◆ Brief: Go through the entries below and count the lines where "bridge" occurs. Give nothing but that number.

◆ Task data:
-- Opening Marker --

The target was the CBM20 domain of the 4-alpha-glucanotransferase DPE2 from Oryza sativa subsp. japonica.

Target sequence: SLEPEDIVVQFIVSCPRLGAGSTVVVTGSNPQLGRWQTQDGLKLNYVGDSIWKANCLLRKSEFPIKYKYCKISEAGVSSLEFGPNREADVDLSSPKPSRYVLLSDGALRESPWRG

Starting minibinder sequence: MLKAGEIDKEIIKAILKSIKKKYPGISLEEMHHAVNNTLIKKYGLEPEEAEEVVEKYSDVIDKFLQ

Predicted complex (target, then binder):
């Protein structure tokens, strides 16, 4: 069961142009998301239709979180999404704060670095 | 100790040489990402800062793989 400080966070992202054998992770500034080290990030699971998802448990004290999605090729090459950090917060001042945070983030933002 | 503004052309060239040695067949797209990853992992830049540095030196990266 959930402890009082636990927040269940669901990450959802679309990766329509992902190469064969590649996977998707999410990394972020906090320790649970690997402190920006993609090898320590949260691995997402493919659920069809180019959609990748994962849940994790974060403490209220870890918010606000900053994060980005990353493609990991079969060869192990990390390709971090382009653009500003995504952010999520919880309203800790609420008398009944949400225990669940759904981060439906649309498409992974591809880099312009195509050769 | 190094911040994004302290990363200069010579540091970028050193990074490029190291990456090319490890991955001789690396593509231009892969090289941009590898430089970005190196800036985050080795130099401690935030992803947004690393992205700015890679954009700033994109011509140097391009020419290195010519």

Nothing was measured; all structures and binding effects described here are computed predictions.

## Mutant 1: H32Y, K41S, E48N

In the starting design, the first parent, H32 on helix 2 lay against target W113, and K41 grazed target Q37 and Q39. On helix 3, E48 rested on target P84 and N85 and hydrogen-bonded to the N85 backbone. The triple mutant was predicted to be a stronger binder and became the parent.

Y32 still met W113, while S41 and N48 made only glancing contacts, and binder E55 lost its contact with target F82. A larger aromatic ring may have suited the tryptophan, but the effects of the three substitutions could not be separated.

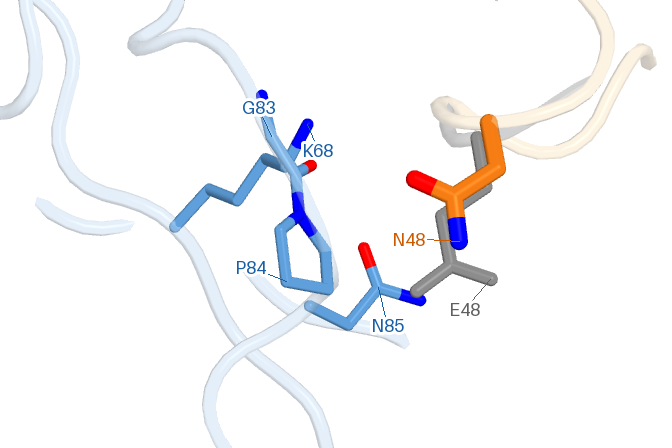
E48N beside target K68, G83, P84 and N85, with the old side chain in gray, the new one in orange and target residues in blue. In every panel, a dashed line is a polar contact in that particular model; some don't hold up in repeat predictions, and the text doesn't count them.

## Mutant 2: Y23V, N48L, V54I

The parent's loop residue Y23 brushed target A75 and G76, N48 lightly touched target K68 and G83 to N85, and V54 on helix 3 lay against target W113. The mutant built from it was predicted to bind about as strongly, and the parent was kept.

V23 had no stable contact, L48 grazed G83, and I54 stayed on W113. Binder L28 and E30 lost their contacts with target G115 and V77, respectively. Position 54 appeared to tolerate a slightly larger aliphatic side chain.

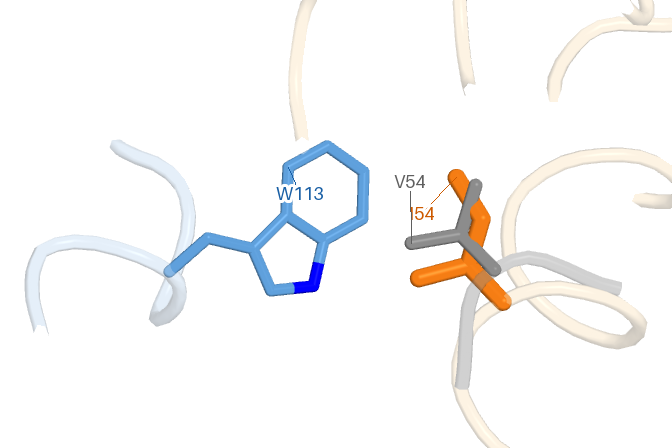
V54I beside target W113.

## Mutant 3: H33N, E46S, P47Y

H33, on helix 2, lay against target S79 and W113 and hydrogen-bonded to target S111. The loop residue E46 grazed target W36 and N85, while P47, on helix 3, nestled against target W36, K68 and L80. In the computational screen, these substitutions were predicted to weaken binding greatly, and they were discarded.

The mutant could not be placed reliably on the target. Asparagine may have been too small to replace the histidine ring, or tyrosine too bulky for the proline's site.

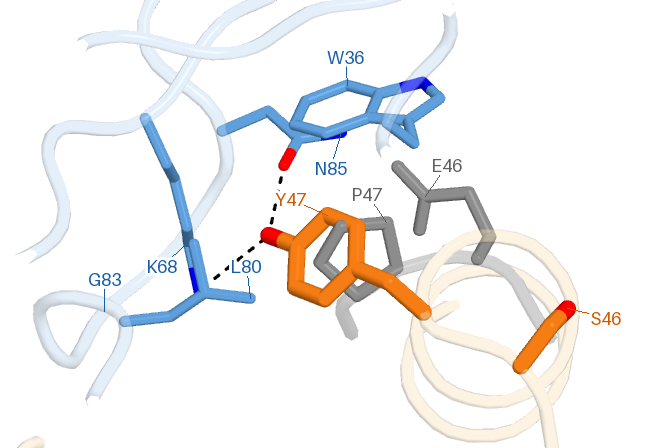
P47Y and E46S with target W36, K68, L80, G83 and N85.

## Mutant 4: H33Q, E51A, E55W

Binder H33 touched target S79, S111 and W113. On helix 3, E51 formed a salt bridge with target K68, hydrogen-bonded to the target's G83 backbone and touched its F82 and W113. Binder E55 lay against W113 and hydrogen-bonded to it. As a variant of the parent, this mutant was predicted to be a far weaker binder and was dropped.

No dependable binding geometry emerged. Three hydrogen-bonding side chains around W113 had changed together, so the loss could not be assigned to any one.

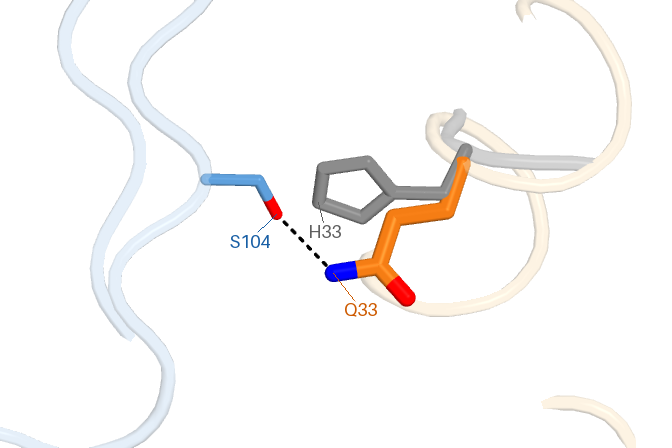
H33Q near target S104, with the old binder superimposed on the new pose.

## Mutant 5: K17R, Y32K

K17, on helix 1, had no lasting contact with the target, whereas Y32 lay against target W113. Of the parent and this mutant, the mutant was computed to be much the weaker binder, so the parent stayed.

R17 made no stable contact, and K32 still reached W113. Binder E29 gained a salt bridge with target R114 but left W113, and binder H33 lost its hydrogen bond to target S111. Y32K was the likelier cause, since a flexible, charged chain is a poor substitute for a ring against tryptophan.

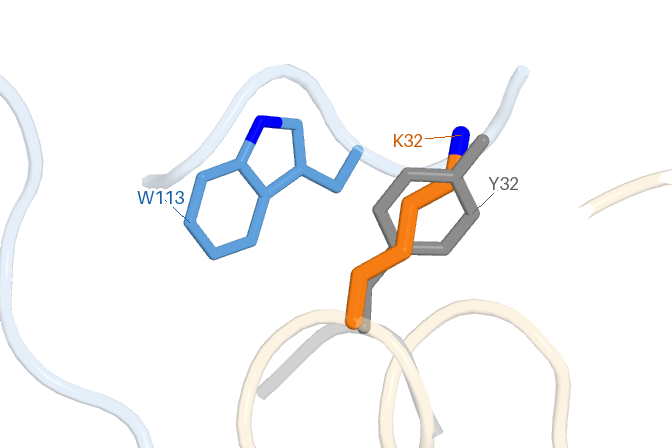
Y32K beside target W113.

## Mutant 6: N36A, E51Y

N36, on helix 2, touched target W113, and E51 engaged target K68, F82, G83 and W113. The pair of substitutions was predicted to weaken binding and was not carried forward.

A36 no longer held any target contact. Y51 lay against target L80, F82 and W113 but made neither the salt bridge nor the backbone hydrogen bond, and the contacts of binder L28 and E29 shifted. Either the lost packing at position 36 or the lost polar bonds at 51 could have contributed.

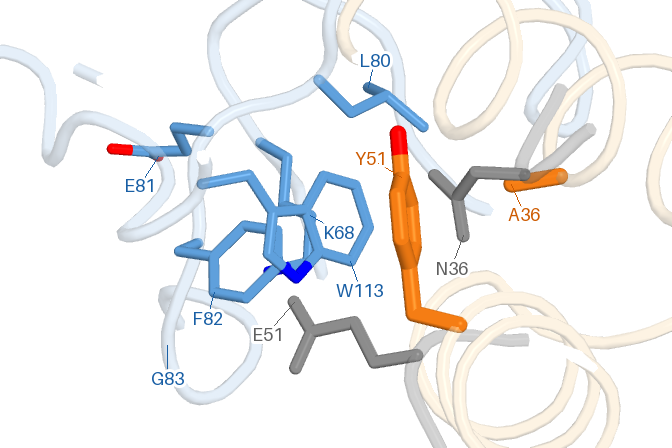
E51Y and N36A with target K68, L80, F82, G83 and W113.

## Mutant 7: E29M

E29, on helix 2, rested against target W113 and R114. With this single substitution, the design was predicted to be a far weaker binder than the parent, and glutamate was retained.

-- Closing Marker --

◆ Output: 3